## Task description
Write out each line of the entries exactly, starting at the first and finishing with the line that contains "structure tokens, strides".

(Exercise data)

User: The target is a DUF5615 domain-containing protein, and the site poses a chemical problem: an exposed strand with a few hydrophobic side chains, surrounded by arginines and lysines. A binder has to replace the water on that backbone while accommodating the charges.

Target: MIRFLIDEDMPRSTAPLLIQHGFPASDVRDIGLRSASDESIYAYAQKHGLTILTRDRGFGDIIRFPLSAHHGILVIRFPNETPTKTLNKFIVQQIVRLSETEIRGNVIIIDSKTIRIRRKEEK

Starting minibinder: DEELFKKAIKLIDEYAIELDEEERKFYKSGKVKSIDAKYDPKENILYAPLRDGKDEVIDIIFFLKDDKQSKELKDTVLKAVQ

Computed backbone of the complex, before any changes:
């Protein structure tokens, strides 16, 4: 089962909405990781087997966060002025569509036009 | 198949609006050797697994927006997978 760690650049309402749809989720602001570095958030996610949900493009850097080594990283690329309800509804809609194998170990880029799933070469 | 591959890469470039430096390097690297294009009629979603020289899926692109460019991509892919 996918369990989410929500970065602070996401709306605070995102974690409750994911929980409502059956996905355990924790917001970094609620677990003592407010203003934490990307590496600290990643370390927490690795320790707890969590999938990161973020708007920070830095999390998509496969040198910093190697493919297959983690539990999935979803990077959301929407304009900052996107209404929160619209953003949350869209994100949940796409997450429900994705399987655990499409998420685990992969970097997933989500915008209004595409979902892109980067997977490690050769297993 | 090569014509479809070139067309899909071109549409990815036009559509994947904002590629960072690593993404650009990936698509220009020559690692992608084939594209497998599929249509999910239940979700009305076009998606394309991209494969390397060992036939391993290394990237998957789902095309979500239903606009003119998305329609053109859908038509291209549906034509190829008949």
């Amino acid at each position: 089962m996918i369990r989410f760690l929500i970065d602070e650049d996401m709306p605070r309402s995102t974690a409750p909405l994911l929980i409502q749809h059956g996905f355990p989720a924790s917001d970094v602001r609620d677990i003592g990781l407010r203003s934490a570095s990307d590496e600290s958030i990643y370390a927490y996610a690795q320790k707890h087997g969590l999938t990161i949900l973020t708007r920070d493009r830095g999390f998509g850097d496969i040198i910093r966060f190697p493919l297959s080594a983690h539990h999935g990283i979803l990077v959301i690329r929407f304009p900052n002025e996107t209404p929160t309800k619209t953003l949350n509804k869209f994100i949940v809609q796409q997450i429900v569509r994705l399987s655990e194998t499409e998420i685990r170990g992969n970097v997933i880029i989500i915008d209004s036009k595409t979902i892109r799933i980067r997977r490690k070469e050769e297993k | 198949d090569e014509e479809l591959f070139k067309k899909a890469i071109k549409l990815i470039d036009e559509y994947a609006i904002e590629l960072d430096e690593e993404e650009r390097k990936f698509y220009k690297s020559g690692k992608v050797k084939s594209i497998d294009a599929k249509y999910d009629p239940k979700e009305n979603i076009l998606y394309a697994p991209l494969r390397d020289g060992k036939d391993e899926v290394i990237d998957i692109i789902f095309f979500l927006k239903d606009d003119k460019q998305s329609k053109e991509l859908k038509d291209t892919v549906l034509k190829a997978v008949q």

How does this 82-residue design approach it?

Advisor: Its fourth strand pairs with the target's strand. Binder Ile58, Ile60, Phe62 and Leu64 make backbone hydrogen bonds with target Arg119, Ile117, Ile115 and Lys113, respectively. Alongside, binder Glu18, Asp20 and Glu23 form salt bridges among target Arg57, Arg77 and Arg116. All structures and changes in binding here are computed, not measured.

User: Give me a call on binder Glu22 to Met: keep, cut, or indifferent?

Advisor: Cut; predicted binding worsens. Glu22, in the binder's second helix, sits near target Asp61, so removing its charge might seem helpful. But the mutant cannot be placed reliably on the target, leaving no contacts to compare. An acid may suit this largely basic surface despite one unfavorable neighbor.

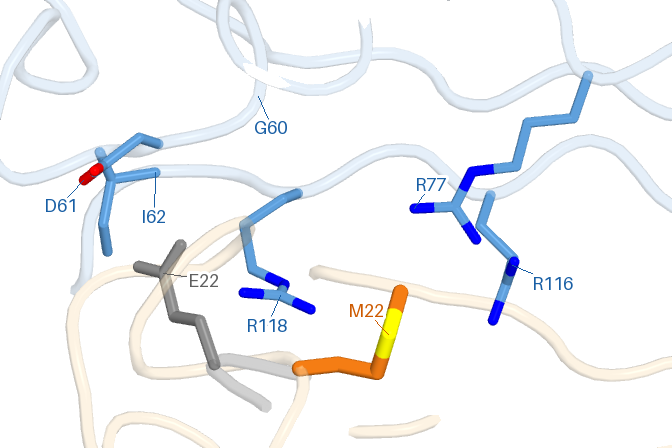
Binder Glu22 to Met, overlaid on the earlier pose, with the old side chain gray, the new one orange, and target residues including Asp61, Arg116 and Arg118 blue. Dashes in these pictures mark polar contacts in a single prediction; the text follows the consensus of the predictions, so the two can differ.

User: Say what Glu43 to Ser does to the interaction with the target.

(End Exercise data)

## Expected output
User: The target is a DUF5615 domain-containing protein, and the site poses a chemical problem: an exposed strand with a few hydrophobic side chains, surrounded by arginines and lysines. A binder has to replace the water on that backbone while accommodating the charges.

Target: MIRFLIDEDMPRSTAPLLIQHGFPASDVRDIGLRSASDESIYAYAQKHGLTILTRDRGFGDIIRFPLSAHHGILVIRFPNETPTKTLNKFIVQQIVRLSETEIRGNVIIIDSKTIRIRRKEEK

Starting minibinder: DEELFKKAIKLIDEYAIELDEEERKFYKSGKVKSIDAKYDPKENILYAPLRDGKDEVIDIIFFLKDDKQSKELKDTVLKAVQ

Computed backbone of the complex, before any changes:
């Protein structure tokens, strides 16, 4: 089962909405990781087997966060002025569509036009 | 198949609006050797697994927006997978 760690650049309402749809989720602001570095958030996610949900493009850097080594990283690329309800509804809609194998170990880029799933070469 | 591959890469470039430096390097690297294009009629979603020289899926692109460019991509892919 996918369990989410929500970065602070996401709306605070995102974690409750994911929980409502059956996905355990924790917001970094609620677990003592407010203003934490990307590496600290990643370390927490690795320790707890969590999938990161973020708007920070830095999390998509496969040198910093190697493919297959983690539990999935979803990077959301929407304009900052996107209404929160619209953003949350869209994100949940796409997450429900994705399987655990499409998420685990992969970097997933989500915008209004595409979902892109980067997977490690050769297993 | 090569014509479809070139067309899909071109549409990815036009559509994947904002590629960072690593993404650009990936698509220009020559690692992608084939594209497998599929249509999910239940979700009305076009998606394309991209494969390397060992036939391993290394990237998957789902095309979500239903606009003119998305329609053109859908038509291209549906034509190829008949």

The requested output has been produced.